In 1909, having closed the Sphere in 1905 to dedicate herself more fully to the campaign for female suffrage in Victoria, she founded a second newspaper – Woman Voter. It became a supporting mouthpiece for her later political campaigns.

=== Anti-war campaigning ===
Throughout the First World War, Goldstein was an ardent pacifist. She became chairman of the Peace Alliance and formed the Women's Peace Army in 1915, and recruited Adela Pankhurst, recently arrived from England as an organiser.

==Later life==
In 1919, she accepted an invitation to represent Australian women at a Women's Peace Conference in Zurich. In her ensuing three-year absence abroad, her public involvement with Australian feminism gradually ended. The Women's Political Association dissolved and her publications ceased printing. She continued to campaign for several public causes and continued to believe fervently in the unique and unharnessed contributions of women in society. Her writings in later decades became decidedly more sympathetic to socialist and labour politics.

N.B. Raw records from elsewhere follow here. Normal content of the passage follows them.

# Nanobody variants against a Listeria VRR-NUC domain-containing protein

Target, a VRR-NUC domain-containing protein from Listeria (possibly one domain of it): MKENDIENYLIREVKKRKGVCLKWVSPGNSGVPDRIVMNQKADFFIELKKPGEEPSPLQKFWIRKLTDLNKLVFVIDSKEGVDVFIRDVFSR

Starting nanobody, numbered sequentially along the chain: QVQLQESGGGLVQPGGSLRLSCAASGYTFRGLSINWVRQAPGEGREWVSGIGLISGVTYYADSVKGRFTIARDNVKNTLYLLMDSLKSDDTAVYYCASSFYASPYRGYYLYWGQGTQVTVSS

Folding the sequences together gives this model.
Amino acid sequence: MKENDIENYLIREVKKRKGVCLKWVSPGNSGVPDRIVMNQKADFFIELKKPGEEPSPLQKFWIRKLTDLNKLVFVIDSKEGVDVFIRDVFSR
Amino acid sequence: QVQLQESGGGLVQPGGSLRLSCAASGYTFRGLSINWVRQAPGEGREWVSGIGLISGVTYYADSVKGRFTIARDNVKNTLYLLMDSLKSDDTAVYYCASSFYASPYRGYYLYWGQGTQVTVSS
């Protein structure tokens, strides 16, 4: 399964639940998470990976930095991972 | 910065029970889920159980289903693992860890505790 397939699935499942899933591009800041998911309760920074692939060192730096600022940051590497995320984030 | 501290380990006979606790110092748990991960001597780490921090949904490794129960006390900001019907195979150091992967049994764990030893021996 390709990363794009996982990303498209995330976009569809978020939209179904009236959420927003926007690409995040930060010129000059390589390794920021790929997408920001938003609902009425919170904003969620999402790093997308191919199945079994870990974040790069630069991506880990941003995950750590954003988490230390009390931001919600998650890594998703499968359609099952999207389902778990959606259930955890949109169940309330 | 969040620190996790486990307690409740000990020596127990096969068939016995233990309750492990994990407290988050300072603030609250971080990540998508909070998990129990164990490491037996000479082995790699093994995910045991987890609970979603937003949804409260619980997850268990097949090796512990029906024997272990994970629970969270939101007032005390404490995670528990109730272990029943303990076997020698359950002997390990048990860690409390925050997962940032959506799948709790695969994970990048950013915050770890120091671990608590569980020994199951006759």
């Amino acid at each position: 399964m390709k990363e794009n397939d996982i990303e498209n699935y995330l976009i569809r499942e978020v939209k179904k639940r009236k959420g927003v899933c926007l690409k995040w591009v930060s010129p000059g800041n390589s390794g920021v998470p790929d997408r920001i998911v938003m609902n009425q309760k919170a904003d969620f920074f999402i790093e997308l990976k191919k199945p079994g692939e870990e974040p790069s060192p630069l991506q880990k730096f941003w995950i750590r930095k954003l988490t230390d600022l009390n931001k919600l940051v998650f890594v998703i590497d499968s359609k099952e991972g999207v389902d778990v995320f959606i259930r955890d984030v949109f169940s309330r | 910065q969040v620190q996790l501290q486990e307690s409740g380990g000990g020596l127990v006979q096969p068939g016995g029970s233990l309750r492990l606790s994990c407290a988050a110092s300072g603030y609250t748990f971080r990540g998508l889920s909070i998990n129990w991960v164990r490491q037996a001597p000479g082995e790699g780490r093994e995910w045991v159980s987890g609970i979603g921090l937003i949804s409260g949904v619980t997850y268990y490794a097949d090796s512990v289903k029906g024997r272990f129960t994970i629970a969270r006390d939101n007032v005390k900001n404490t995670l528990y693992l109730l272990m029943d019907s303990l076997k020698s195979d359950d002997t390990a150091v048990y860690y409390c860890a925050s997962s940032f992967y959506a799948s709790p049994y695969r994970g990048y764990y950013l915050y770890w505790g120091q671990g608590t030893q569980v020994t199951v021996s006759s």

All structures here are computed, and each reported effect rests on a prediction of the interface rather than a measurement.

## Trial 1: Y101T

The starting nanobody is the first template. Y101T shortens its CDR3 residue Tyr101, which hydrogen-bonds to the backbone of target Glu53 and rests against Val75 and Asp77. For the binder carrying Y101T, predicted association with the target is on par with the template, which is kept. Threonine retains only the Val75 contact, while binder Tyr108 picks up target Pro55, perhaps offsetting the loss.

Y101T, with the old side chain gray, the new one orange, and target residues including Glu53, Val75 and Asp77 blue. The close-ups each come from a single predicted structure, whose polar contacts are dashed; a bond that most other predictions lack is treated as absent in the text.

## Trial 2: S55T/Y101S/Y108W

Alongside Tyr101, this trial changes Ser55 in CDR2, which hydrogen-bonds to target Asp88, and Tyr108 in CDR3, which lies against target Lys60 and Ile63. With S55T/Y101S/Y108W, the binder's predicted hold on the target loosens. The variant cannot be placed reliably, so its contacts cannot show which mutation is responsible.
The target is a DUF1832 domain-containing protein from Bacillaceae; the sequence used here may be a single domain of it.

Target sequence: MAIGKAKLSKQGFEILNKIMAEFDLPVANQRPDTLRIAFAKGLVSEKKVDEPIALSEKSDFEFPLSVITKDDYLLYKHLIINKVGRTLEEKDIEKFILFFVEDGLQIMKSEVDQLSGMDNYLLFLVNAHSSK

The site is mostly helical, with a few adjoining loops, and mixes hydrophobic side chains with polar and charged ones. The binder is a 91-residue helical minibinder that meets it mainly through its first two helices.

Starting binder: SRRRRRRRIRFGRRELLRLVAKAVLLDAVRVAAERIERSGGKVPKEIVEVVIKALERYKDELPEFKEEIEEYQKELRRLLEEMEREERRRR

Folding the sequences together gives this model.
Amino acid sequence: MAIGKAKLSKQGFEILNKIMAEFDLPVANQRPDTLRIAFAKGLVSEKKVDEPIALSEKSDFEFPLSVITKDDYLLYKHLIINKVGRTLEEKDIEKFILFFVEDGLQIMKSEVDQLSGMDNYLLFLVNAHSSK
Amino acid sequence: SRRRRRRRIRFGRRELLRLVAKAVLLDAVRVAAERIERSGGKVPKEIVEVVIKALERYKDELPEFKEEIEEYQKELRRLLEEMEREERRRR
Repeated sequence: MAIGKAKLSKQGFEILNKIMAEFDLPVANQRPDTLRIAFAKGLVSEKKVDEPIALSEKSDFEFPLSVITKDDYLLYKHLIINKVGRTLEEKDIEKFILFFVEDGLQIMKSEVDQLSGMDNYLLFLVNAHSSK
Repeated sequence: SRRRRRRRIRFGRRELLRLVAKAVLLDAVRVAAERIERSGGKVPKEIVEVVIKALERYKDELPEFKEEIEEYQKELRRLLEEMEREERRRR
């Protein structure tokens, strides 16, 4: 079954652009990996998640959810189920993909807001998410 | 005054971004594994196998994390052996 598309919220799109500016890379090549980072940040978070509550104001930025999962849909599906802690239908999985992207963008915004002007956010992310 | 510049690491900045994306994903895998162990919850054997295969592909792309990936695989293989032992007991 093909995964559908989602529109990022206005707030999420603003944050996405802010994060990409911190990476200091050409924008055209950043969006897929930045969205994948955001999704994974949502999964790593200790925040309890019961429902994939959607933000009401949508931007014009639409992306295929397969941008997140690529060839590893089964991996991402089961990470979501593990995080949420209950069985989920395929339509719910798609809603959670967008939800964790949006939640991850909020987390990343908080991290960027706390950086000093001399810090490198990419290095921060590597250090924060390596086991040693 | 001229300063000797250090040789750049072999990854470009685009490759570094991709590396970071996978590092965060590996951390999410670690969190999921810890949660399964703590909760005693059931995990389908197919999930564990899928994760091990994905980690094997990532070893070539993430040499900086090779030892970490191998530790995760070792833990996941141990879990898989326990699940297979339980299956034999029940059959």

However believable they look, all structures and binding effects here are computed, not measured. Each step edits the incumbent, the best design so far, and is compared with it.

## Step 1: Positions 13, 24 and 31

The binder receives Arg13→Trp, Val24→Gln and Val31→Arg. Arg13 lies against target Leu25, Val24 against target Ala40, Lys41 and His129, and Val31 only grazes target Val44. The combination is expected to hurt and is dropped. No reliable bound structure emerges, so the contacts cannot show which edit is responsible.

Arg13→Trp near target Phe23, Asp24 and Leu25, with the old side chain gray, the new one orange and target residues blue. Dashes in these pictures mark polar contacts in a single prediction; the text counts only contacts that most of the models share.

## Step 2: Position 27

In the last decades of her life, Goldstein's focus turned more intently to her faith and spirituality as a solution to the world's problems. She became increasingly involved with the Christian Science movement – whose Melbourne church she helped found. For the next two decades, she would work as a reader, practitioner and healer of the church. Despite many suitors, she never married and she lived in her last years with her two sisters, Aileen (who also never wed) and Elsie (the widow of Henry Hyde Champion). Goldstein died of cancer at her home in South Yarra, Victoria on 15 August 1949, aged 80. She was cremated and her ashes scattered.

==Posthumous==
Although her death passed largely unnoticed at the time, Goldstein would later come to be recognised as a pioneer suffragist and important figure in Australian social history, and a source of inspiration for many later female generations. Second Wave Feminism led to a revival of interest in Goldstein and the publication of new biographies and journal articles.

In 1978, a street in the Canberra suburb of Chisholm was named Goldstein Crescent, honouring her work as a social reformer.

In 1984, the Division of Goldstein, a federal electorate in Melbourne was named after her. Seats in her honour have been installed in the Parliament House Gardens in Melbourne, and in Portland, Victoria.

She was inducted onto the Victorian Honour Roll of Women in 2001.

The Women's Electoral Lobby in Victoria named an award after her. In 2008, the centenary of women's suffrage in Victoria, Goldstein's contribution was remembered.

==In popular culture==
Goldstein is one of the six Australians whose war experiences are presented in The War That Changed Us, a four-part television documentary series about Australia's involvement in World War I.

Goldstein appears as a major character in the Wendy James novel, Out of the Silence, which examined the case of Maggie Heffernan, a young Victorian woman who was convicted of drowning her infant son in Melbourne, in 1900.